There aren’t too many Indians in Armenia, says Khan, and his establishment is among the few prominent Indian restaurants in the country. In Yerevan alone, he believes, there must be around 100 Indian families, with approximately 4,000 Indian students studying medicine, scattered in universities across the country. Following the Indian government’s operation of Vande Bharat flights to help citizens overseas return home during the coronavirus pandemic, many have temporarily left.

 

The Khan family and their employees pose with the Indian and Armenian national flags in their restaurant’s kitchen in Yerevan, Armenia. (Photo credit: Indian Mehak Restaurant and Bar)

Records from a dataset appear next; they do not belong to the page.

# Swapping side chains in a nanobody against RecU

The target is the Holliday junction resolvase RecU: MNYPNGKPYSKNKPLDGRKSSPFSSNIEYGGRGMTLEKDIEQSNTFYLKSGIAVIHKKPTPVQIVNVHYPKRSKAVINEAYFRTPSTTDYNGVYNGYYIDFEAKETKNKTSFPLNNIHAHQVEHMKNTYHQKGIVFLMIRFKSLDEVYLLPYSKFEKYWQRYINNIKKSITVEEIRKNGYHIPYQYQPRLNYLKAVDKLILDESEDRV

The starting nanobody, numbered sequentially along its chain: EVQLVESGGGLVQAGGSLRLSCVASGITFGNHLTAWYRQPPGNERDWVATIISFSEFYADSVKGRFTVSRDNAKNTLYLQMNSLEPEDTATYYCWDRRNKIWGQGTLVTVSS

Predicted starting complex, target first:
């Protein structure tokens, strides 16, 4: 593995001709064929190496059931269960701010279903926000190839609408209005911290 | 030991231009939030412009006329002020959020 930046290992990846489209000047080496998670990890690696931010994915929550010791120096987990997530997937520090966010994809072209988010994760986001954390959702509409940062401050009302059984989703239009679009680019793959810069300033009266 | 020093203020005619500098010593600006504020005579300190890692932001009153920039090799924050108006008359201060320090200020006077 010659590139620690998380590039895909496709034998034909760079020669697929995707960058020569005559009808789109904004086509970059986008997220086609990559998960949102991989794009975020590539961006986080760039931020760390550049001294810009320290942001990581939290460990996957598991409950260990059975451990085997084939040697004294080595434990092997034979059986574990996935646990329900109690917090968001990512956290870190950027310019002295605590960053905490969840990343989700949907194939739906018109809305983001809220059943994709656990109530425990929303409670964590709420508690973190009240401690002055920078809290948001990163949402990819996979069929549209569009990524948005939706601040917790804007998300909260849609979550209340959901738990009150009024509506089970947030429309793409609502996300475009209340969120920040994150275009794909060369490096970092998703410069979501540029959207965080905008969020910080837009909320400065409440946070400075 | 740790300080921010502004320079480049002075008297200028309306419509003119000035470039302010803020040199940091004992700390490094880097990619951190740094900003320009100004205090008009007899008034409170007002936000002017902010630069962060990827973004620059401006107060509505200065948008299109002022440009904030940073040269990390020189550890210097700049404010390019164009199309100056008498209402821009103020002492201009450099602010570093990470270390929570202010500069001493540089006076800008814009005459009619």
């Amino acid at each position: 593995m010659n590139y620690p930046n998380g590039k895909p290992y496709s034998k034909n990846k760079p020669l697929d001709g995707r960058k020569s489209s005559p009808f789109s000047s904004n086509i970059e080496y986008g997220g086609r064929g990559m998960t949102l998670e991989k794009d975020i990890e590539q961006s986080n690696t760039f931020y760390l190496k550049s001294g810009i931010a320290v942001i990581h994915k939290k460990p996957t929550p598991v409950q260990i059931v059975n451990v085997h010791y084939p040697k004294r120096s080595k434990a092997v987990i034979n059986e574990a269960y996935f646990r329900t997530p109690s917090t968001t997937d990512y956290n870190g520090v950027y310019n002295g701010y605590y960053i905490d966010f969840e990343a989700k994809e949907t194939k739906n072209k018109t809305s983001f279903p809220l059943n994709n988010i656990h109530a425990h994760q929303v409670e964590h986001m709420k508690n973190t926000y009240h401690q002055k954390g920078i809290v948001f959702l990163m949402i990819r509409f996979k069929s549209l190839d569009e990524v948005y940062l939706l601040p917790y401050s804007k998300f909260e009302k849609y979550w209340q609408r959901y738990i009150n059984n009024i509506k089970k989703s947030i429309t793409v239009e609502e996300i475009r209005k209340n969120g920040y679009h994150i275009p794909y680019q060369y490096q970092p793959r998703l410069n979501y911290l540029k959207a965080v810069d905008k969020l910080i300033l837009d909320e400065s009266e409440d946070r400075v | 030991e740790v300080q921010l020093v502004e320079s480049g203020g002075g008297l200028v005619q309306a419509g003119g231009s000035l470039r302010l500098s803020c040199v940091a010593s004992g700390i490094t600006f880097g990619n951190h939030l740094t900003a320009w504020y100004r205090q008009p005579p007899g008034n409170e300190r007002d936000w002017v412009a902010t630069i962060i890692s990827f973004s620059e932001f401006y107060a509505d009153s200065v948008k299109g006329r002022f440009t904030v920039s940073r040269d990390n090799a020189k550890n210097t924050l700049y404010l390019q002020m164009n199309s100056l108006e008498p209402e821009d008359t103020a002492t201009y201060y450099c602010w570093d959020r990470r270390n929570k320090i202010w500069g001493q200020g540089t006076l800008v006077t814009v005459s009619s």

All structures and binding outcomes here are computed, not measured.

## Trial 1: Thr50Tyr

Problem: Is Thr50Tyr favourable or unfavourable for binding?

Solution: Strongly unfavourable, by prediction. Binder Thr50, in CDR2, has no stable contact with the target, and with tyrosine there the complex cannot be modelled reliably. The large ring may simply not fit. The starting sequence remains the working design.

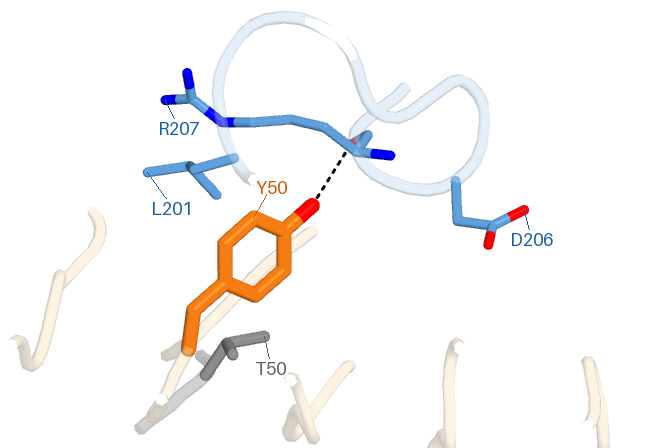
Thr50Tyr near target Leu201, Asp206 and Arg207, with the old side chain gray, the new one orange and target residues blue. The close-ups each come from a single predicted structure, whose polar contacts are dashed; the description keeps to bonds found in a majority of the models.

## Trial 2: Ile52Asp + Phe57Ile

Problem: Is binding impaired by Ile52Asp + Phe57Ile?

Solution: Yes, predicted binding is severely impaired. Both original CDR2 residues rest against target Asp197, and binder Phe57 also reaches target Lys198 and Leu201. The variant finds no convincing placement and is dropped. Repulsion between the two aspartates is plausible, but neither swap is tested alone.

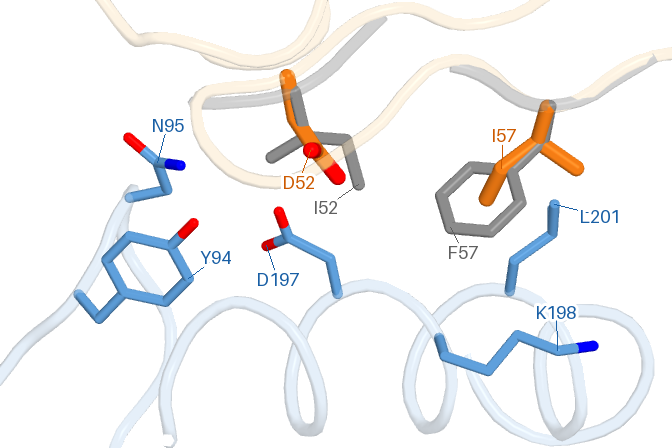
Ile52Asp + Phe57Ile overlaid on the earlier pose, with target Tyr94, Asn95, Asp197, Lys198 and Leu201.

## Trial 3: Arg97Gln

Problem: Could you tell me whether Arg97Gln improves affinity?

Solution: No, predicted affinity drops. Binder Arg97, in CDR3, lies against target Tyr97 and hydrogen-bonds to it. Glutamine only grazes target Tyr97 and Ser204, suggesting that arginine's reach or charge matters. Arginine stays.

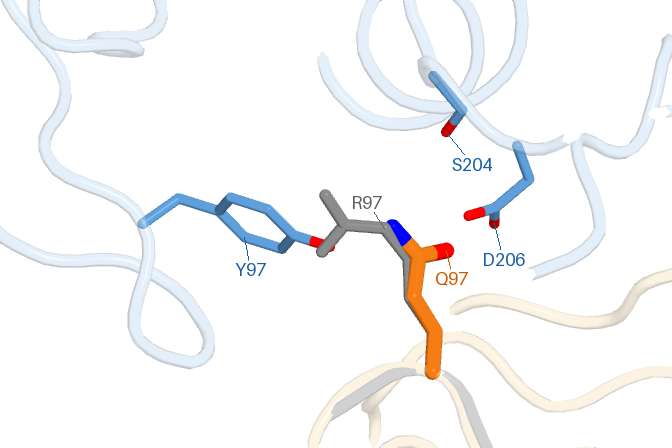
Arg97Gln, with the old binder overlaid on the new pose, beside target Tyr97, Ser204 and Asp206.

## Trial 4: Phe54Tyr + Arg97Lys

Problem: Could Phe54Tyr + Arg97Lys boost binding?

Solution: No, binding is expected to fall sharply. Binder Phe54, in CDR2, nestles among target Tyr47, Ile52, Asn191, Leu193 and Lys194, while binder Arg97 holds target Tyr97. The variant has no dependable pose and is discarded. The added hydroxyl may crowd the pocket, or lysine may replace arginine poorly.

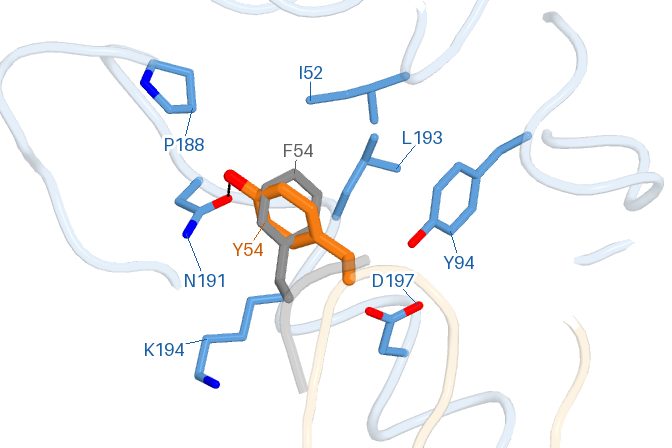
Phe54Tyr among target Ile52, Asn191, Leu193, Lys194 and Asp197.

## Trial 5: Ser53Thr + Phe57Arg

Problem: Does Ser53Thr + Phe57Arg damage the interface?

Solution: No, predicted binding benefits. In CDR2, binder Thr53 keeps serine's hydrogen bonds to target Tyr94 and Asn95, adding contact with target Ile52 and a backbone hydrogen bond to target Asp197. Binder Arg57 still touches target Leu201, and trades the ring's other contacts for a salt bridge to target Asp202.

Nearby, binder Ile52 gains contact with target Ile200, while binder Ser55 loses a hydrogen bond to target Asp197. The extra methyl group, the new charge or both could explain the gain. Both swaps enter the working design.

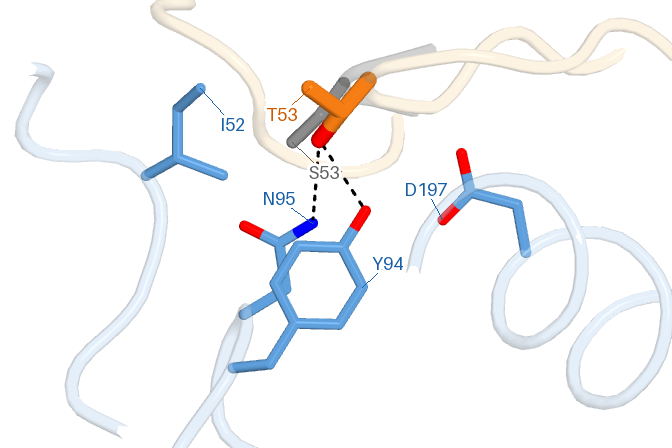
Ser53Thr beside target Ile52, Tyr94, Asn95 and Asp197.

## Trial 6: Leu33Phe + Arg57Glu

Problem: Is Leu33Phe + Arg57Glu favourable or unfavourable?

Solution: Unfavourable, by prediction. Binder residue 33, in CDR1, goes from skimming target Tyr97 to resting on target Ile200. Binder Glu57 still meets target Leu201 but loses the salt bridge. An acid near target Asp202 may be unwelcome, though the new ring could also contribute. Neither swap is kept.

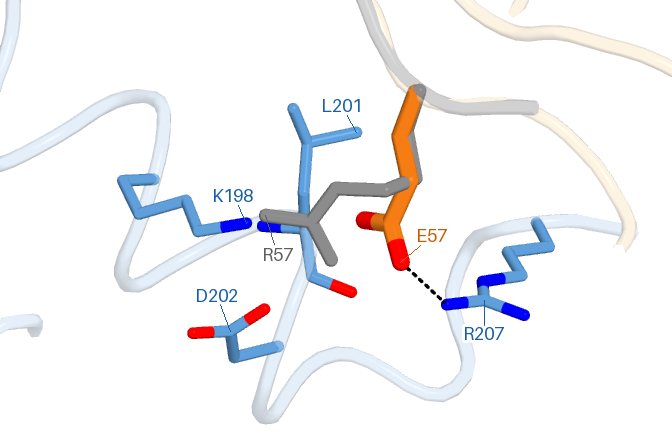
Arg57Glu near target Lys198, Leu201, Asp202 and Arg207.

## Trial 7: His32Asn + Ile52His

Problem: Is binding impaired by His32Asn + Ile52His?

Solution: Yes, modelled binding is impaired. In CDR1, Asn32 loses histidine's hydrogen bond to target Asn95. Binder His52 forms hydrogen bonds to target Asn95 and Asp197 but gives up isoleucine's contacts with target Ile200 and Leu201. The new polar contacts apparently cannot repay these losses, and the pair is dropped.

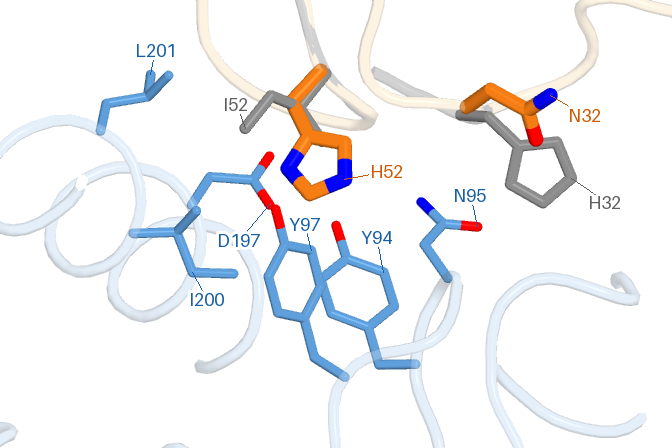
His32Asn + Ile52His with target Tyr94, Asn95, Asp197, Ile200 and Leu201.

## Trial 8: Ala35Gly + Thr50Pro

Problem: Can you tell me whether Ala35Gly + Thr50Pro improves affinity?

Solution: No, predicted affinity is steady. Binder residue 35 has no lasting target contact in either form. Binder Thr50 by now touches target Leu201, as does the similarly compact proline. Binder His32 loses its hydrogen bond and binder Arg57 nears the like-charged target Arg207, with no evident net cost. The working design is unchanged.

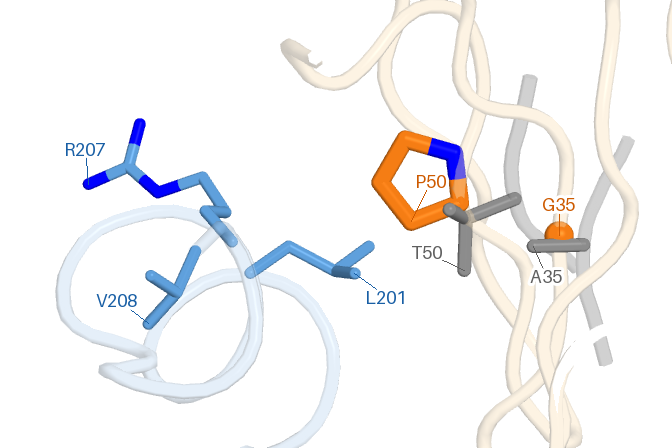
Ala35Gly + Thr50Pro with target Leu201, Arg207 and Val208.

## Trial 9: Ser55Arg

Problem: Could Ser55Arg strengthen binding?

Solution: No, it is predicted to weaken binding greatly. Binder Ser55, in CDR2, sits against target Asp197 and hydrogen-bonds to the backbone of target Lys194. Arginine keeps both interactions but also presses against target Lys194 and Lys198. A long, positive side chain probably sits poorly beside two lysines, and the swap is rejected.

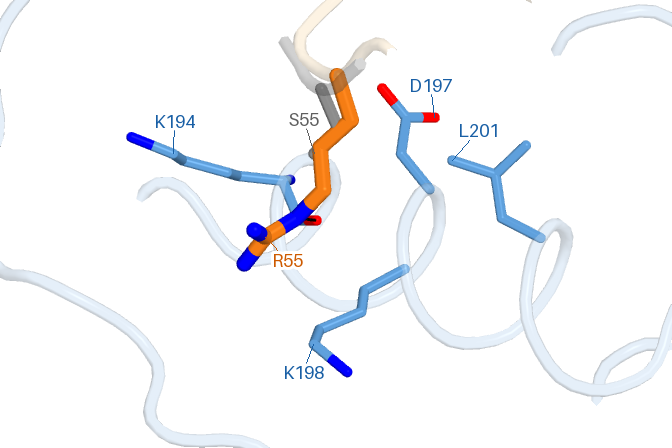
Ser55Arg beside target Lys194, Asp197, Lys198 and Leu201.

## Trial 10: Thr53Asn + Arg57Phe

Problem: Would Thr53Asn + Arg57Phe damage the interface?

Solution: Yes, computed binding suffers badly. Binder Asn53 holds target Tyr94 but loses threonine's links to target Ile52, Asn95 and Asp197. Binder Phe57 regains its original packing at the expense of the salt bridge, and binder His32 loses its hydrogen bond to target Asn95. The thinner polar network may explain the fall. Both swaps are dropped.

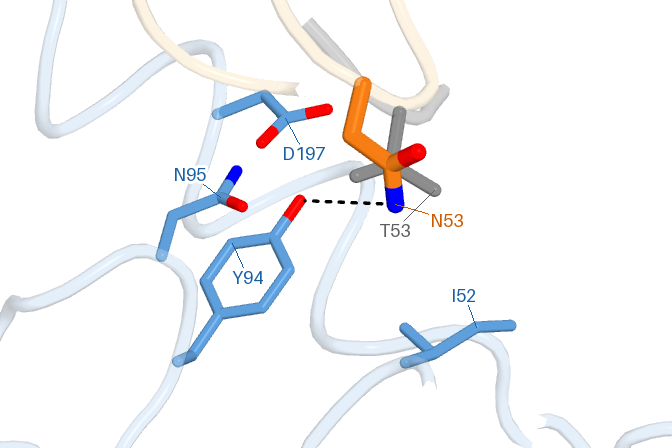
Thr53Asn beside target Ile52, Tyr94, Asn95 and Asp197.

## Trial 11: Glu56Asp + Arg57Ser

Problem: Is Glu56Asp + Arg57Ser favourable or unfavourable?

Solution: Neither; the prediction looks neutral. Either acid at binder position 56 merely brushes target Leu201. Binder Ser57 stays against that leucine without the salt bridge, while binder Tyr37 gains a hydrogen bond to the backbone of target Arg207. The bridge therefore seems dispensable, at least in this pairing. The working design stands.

Over the past five years, Khan says his daughters have developed a fondness for Armenia. During their years at school and college in the country, they have made friends, learnt the language and the culture and have adapted well here, while holding on to their Indian citizenship. “They like the country.” The family has been working non-stop to prepare the food packages and they don’t have too much time for more questions. For Aqsa, Nagorno-Karabakh is as much a cause as it is for her Armenian friends and she is doing whatever she and her family can to assist the country that is now home.